### [WHAT YOU WILL DO]
Count how many lines of the material contain the string "computed", then give that number and nothing more.
---------- SOURCE MATERIAL ----------
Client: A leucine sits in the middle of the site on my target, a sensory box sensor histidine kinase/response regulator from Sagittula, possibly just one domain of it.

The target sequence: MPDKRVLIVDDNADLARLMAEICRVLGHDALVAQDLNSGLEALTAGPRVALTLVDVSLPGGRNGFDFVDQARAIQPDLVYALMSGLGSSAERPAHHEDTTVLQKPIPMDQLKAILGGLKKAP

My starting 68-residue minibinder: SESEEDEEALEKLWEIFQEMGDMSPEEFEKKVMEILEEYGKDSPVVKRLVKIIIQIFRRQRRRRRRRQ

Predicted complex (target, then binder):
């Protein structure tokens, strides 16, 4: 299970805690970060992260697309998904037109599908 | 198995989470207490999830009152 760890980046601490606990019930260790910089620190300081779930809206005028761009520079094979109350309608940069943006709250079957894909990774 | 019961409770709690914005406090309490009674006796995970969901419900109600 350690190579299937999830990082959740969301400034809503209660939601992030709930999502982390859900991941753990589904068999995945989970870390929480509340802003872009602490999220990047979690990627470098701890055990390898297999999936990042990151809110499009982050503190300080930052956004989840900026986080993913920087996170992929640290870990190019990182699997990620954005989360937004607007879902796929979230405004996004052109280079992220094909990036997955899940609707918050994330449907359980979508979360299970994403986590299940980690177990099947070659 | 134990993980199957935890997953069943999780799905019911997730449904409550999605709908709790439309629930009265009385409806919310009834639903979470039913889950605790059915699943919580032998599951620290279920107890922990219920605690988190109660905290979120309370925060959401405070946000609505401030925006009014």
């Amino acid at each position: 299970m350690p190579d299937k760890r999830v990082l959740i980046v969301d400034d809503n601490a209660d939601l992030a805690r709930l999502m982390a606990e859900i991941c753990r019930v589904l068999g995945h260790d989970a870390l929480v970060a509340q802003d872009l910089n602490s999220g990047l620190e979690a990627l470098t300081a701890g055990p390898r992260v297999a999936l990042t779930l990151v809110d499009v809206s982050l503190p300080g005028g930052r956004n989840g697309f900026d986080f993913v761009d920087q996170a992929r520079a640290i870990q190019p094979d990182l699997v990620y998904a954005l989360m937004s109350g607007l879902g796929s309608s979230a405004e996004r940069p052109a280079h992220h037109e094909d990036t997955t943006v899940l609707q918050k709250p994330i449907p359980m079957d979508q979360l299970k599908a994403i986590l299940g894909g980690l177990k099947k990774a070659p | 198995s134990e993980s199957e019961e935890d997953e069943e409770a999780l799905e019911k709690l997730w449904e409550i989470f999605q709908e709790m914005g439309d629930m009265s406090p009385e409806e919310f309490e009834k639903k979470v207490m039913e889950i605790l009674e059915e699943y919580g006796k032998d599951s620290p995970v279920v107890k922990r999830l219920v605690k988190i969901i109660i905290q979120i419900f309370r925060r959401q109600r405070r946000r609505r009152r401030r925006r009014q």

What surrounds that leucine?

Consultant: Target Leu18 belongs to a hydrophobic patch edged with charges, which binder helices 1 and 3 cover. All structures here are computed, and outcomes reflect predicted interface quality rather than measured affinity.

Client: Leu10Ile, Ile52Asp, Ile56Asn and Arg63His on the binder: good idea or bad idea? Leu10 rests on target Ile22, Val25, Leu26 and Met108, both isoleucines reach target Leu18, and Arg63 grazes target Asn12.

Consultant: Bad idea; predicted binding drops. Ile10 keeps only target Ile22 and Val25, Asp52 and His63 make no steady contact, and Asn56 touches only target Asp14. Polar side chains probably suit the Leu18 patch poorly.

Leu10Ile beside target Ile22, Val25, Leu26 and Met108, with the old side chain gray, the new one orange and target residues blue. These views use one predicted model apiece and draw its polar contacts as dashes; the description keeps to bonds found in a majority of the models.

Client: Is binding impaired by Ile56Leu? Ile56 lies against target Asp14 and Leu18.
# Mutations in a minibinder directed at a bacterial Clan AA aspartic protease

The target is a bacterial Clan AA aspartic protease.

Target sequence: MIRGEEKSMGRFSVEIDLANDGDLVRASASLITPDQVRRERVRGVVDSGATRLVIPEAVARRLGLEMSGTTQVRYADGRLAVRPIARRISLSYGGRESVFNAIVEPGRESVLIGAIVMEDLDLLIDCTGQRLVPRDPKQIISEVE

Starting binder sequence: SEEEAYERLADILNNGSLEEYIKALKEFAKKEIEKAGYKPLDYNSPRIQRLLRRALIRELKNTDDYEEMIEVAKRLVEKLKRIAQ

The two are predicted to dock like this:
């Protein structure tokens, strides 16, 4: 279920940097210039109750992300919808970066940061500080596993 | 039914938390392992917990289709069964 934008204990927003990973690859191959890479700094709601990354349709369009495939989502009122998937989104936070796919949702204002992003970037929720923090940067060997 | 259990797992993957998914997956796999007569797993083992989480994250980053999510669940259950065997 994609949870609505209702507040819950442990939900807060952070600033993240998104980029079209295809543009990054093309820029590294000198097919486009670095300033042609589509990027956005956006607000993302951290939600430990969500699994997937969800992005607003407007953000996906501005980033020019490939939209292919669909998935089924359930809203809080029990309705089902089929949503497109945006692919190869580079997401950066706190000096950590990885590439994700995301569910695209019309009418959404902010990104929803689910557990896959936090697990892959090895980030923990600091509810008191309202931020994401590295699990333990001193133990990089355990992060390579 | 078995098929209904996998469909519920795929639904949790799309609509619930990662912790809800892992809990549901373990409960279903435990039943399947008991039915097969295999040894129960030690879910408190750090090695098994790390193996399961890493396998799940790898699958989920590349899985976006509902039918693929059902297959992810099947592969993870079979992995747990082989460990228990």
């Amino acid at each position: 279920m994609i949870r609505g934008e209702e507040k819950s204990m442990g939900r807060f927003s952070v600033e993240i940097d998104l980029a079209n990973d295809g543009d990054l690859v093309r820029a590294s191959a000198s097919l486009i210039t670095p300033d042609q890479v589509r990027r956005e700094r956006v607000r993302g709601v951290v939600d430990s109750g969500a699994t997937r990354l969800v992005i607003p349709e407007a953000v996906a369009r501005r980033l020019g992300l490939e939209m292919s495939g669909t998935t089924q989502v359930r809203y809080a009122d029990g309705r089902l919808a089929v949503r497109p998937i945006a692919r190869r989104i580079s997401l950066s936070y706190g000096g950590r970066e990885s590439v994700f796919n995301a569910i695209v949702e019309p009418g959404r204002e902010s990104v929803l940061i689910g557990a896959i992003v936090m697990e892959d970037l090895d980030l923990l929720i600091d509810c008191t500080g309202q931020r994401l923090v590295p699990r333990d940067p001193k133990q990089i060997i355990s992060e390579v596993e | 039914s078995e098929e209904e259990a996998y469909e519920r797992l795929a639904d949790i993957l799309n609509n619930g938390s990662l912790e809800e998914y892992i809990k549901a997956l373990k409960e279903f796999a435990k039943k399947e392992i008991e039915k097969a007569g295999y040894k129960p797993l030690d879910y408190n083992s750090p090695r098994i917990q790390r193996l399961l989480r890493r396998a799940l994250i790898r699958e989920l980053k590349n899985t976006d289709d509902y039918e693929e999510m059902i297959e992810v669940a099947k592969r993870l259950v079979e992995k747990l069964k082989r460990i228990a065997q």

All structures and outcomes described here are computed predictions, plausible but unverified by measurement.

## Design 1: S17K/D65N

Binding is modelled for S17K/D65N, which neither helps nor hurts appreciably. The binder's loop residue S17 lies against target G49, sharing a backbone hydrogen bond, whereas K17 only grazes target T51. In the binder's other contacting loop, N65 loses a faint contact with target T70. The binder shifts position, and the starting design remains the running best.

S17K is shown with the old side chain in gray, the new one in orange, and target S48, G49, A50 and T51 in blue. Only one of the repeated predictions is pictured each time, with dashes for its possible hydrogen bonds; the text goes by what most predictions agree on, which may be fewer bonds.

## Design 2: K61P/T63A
----------
---------- SOURCE MATERIAL ----------
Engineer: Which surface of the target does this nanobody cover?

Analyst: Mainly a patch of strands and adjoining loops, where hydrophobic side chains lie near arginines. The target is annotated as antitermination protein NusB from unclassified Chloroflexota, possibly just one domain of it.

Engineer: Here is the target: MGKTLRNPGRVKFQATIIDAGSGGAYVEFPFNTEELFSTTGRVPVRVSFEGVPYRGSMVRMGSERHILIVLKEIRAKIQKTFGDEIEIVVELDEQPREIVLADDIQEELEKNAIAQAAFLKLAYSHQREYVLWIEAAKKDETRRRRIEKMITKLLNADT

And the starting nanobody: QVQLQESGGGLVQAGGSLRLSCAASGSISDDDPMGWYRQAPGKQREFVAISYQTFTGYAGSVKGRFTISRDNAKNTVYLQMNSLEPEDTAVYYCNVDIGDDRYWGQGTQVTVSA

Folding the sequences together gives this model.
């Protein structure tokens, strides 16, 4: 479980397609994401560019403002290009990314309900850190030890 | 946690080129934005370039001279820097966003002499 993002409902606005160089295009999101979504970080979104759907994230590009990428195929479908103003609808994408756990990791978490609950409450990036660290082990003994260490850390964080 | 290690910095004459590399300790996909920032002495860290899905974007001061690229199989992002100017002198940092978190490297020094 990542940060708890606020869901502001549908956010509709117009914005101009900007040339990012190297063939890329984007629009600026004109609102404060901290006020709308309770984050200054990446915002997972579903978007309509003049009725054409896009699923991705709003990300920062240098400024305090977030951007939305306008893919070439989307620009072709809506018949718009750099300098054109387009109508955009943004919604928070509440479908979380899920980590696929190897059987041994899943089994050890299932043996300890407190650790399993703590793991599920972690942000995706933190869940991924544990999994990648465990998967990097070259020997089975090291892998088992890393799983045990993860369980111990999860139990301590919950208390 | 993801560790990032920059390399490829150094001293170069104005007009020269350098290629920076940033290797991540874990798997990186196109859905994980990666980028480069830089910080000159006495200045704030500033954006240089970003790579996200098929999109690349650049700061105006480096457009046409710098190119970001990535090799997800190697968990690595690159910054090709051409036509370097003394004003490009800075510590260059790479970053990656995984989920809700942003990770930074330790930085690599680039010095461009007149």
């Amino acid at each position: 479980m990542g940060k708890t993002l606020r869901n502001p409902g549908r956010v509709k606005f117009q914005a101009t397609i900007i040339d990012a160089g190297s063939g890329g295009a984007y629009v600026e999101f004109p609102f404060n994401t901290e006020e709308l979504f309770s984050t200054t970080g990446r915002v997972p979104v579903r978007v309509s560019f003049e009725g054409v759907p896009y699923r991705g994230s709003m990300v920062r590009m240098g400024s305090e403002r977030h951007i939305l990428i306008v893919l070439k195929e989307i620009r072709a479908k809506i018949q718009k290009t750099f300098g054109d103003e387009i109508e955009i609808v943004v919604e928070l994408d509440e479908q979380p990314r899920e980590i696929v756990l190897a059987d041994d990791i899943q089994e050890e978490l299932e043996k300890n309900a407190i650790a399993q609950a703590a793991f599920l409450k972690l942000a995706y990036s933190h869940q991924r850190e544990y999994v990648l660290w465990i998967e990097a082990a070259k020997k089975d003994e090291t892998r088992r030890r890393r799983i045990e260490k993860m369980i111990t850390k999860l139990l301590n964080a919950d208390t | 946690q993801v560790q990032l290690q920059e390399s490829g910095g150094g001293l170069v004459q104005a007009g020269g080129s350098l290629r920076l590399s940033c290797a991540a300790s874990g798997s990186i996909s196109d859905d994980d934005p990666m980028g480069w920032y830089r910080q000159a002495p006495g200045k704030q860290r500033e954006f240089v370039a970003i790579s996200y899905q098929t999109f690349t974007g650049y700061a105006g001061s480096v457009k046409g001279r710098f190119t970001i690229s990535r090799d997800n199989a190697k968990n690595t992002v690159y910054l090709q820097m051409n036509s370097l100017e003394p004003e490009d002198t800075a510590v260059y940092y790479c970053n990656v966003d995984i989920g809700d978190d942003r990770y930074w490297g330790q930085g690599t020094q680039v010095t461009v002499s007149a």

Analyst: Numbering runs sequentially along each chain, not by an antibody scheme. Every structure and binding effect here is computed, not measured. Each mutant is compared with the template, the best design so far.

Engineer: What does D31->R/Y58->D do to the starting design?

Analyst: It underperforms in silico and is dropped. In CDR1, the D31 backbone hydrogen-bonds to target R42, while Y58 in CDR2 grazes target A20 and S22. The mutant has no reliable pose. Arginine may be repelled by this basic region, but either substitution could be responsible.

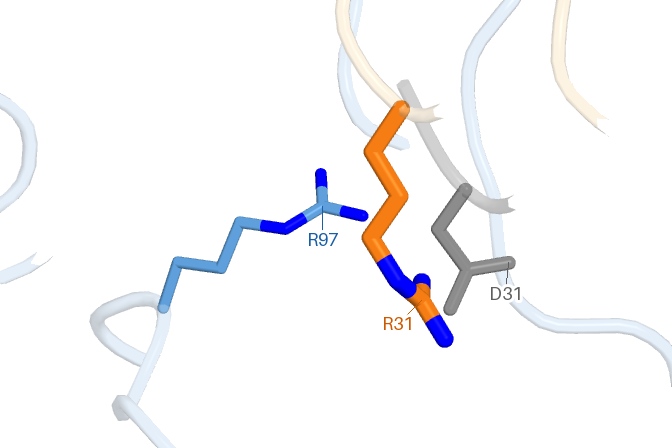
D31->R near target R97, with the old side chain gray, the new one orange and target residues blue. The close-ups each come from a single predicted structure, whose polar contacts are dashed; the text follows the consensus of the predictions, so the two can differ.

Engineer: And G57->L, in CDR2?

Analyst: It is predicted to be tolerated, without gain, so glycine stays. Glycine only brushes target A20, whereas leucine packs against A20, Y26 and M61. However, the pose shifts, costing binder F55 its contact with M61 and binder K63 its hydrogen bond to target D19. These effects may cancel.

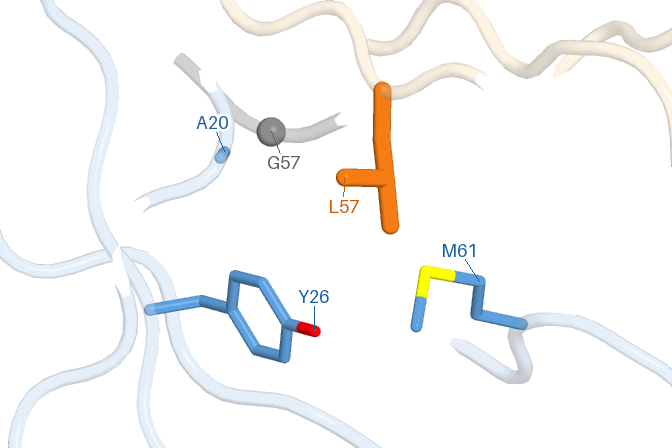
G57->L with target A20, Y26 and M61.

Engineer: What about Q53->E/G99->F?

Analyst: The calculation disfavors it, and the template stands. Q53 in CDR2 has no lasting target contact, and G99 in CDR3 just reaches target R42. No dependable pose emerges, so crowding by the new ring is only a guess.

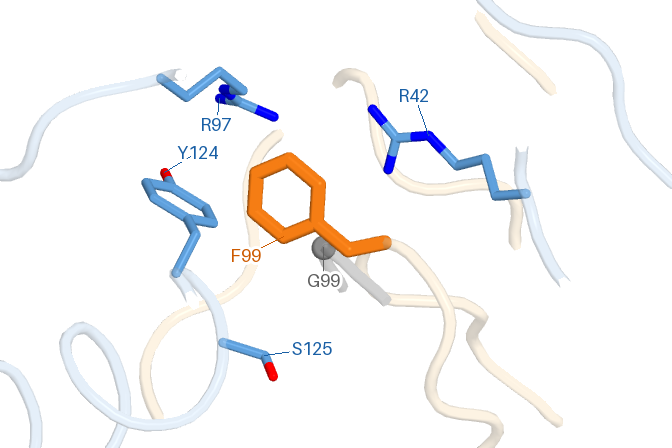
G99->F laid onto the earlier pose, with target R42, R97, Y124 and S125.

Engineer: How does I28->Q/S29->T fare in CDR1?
----------
### [RESPONSE TO THE TASK]
3